Write out exactly the lines running from the one with "With p.Ile21Val in" to the end of the data, including both of those lines and excluding pictures.
[Opening Data provided section]
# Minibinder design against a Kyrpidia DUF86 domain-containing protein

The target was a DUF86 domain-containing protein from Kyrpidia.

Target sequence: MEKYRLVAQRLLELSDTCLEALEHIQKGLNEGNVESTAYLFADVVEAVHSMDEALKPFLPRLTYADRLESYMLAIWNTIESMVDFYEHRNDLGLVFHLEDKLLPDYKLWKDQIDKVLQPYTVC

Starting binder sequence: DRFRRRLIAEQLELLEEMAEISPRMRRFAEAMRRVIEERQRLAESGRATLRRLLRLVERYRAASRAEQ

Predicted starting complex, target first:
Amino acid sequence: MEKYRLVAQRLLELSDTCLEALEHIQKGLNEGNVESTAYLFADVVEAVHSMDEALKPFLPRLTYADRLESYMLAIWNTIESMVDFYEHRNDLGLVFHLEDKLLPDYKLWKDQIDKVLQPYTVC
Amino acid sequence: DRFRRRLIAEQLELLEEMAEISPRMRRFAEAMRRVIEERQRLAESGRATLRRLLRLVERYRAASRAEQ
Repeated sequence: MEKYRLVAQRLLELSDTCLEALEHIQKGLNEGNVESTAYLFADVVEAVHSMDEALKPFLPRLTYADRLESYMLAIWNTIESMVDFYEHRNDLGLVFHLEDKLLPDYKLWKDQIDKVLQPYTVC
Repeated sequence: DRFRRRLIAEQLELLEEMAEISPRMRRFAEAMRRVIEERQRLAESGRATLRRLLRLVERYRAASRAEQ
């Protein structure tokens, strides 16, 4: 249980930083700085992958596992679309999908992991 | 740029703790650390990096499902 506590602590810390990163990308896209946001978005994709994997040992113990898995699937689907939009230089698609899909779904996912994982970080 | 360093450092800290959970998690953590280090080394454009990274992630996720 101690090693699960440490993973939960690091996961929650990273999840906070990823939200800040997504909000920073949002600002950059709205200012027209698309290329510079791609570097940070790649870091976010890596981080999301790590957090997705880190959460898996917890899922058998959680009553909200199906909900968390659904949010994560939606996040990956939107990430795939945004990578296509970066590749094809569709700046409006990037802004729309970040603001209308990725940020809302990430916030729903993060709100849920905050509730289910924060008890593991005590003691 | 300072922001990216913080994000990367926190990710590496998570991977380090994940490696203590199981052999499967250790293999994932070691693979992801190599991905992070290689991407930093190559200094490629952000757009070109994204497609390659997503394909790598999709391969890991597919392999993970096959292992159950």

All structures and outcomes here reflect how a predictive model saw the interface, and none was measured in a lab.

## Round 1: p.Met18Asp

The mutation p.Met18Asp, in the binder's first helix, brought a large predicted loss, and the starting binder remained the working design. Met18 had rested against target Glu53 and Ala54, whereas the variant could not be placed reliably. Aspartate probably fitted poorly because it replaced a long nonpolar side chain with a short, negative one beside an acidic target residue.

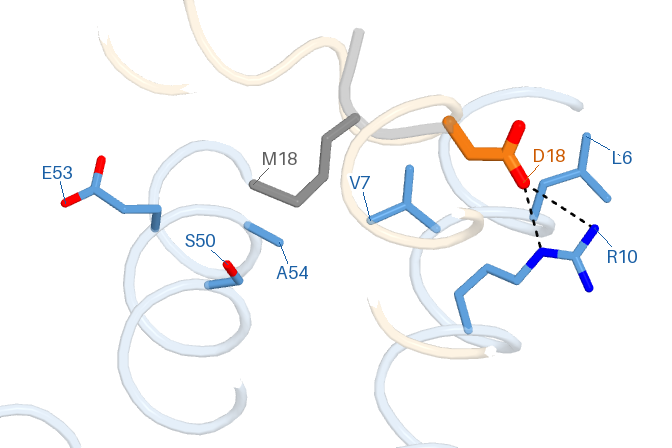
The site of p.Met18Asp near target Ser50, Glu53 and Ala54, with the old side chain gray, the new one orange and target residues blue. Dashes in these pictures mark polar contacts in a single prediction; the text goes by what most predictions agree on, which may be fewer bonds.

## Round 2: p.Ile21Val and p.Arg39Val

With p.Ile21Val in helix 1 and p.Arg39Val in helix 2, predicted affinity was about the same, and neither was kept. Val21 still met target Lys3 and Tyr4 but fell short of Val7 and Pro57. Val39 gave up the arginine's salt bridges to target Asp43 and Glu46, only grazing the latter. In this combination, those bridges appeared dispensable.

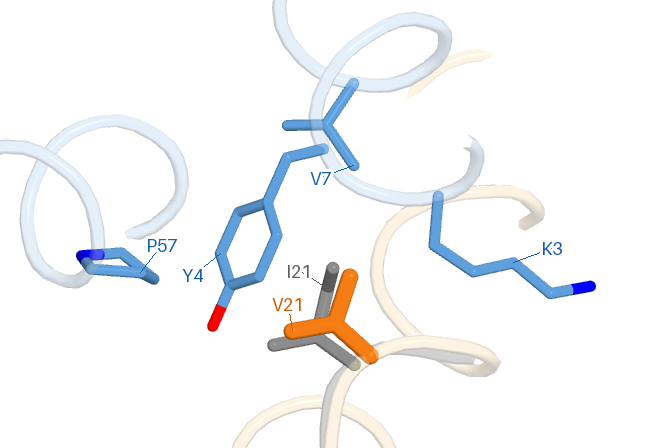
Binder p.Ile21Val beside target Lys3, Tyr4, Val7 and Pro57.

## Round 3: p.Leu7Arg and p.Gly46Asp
[Closing Data provided section]
Answer space:
With p.Ile21Val in helix 1 and p.Arg39Val in helix 2, predicted affinity was about the same, and neither was kept. Val21 still met target Lys3 and Tyr4 but fell short of Val7 and Pro57. Val39 gave up the arginine's salt bridges to target Asp43 and Glu46, only grazing the latter. In this combination, those bridges appeared dispensable.

Binder p.Ile21Val beside target Lys3, Tyr4, Val7 and Pro57.

## Round 3: p.Leu7Arg and p.Gly46Asp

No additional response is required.